Still, Jackson is not the only player that must be a force on special teams. Expected kickoff return man and starting cornerback Ellis Hobbs has to have a huge game. The Packers punt coverage is a glaring weakness, but their kickoff return coverage is also very generous.

Last season, the Packers scored at an alarming pace just like the Eagles, so they got a ton of practice on kickoff coverage. In fact, the Packers had 81 kickoffs and the Eagles had 80.

Nevertheless, the Packers finished 29th in the league by giving 1,824 total kickoff return yards. Furthermore, the Packers kickoff coverage constantly permitted opponents to start with good or decent field position due to their 22.8 yards per return average; ranked 18th in the NFL. Meanwhile the Eagles have their own set of problems as finished 30th in the league by allowing 1,907 total kickoff return yards. Head coach Andy Reid is hopeful that new Special Teams Coordinator Bobby April can fix this area of concern.

One of the main reasons that the Eagles were intrigued and eventually acquired Hobbs was due to his amazing return skills. In the 2008 season, the Eagles finished 19th in the league with a 23.5 yards per return. Moreover, Quintin Demps managed to wiggle his way up the field for an average of 25.3 yards per kick return, but they still thought they could get better and he was trusted into the starting free safety role.

When the Eagles sent a fifth-round pick to the New England Patriots for Hobbs during the 2009 NFL Draft, they believed they were receiving the second-ranked kickoff returner from 2008 and the seventh in 2007. In ’08, Hobbs returned a kick 95 yards for a touchdown and was second in the league with a 28.5 yard per kickoff return. The previous season (2007), Hobbs averaged 26 yards per kickoff and had a 108-yard touchdown return.

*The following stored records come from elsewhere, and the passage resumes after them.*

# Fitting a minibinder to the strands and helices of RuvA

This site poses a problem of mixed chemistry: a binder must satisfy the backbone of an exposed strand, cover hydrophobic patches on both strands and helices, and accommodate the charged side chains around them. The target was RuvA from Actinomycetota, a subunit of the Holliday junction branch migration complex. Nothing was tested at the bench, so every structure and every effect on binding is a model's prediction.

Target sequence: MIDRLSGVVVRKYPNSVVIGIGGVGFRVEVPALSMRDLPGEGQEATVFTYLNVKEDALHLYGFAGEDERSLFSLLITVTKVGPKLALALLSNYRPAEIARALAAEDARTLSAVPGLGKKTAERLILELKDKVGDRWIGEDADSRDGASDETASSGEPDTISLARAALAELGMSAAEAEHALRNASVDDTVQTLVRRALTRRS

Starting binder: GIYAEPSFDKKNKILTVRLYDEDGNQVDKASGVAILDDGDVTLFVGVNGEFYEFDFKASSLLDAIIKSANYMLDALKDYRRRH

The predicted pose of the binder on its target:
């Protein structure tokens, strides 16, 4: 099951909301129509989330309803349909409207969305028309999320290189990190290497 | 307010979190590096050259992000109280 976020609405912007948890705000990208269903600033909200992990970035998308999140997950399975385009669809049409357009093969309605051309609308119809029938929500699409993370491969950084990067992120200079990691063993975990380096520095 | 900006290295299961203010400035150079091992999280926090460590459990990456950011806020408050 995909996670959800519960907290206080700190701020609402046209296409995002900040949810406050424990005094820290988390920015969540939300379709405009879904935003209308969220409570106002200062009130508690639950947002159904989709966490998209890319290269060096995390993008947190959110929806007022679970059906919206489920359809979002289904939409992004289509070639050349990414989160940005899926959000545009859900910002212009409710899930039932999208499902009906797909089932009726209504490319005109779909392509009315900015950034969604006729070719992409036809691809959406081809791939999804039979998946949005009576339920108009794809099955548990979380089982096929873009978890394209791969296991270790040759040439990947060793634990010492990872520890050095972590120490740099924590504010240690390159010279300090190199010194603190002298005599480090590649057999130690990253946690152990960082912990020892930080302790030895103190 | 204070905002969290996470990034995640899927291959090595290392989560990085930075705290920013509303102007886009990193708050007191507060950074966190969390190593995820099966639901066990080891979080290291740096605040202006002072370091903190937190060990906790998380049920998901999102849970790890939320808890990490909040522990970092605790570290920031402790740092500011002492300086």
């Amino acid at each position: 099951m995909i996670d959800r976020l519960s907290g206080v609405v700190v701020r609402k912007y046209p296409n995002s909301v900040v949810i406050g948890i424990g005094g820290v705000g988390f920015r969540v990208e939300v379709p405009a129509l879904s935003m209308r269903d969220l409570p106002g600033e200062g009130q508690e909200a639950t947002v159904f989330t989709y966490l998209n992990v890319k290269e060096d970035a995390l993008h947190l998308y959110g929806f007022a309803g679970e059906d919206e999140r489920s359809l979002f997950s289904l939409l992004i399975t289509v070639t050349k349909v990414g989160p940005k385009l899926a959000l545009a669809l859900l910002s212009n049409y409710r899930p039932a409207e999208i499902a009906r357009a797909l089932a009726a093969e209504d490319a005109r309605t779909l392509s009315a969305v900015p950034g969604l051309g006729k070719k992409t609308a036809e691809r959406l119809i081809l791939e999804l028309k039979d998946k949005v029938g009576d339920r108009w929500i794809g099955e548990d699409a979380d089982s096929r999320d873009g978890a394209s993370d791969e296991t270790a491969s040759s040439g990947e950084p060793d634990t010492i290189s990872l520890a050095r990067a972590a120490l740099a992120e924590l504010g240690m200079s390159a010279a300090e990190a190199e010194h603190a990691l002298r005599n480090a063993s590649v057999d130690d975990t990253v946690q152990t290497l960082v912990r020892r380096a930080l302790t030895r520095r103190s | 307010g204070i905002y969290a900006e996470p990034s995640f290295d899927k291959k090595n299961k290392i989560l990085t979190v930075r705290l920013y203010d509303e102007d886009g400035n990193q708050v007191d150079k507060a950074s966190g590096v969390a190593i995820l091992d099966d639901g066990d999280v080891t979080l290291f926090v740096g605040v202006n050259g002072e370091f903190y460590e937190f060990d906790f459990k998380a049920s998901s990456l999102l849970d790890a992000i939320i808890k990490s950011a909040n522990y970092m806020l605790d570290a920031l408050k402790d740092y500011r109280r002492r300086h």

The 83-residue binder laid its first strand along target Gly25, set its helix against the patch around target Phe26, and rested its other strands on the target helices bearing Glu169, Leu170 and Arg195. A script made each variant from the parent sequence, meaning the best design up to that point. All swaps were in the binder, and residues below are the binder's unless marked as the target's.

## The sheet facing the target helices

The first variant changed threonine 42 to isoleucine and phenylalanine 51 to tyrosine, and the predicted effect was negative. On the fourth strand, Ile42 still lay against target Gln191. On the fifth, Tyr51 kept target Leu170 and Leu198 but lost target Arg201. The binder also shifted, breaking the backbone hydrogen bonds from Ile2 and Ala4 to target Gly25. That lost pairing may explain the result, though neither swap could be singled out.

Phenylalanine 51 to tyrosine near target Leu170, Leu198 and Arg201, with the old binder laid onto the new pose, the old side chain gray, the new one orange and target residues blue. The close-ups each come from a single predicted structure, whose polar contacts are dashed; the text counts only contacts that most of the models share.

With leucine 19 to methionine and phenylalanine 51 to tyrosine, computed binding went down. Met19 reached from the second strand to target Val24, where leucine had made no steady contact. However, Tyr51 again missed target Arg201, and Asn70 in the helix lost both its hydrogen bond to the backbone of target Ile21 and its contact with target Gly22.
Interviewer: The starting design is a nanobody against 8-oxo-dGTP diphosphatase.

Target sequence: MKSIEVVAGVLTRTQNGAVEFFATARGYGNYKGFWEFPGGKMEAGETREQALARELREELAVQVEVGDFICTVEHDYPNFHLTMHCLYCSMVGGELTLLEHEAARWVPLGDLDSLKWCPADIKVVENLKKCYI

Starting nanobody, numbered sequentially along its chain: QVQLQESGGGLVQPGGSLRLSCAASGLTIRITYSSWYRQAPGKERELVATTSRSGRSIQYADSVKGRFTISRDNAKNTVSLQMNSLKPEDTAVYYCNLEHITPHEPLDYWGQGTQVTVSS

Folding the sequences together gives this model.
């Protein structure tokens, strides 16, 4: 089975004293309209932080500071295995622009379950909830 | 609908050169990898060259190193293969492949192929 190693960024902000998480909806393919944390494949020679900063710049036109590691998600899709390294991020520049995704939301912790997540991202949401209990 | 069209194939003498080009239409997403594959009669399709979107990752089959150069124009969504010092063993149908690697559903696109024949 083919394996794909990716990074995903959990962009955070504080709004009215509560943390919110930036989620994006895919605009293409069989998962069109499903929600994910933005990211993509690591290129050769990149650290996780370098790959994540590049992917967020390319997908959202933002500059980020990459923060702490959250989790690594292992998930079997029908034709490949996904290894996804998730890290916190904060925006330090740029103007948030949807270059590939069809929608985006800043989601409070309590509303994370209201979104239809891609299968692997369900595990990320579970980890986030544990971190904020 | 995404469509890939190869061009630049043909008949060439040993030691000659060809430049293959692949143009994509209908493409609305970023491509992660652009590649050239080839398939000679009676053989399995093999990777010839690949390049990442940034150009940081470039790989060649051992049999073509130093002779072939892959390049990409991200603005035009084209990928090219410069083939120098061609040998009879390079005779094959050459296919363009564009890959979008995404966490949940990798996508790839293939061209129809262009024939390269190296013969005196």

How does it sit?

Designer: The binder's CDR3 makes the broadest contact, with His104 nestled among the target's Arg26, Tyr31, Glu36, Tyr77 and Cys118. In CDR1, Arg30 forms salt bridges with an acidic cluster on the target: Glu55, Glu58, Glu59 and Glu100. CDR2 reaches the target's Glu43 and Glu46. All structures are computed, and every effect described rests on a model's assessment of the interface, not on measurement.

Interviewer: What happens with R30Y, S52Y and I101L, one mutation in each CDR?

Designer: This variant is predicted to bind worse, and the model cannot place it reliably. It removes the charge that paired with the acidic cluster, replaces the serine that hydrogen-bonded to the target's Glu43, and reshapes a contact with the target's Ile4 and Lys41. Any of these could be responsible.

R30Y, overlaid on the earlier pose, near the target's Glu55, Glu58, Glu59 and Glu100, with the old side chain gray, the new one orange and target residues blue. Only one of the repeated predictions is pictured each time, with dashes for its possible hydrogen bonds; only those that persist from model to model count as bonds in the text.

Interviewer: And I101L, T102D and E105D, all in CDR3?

In just nine games in ’09, Hobbs had 20 opportunities as the Eagles’ main kickoff returner. He did not take advantage of those opportunities as he failed to take a kickoff down the sidelines for a touchdown (first time in his three years as a returner). In addition, he ranked 19th in the NFL with a 24.1 yards per return. While the league’s best (Tampa Bay’s Clifton Smith at 29.1 yards) was only five yards better than him, those five yards can be the difference of being in field goal range or even setting up a touchdown.

Of course, Hobbs had a down year if you comparing his previous two seasons with the Patriots to his half season with the Eagles. Despite his decline in numbers, there are no reasons to suggest that Hobbs cannot once again be a elite kickoff returner and deliver close to or even better than his career average of 27.3 yards per kickoff return before arriving in Philadelphia.

As the analysts and experts breakdown the anticipated Eagles versus Packers matchup over the next couple days, special teams might be mentioned for a brief second or in passing. Nonetheless, it could be Hobbs and Jackson’s knack of changing the game without either the offense or defense being on the field that might have the Eagles soaring after week one.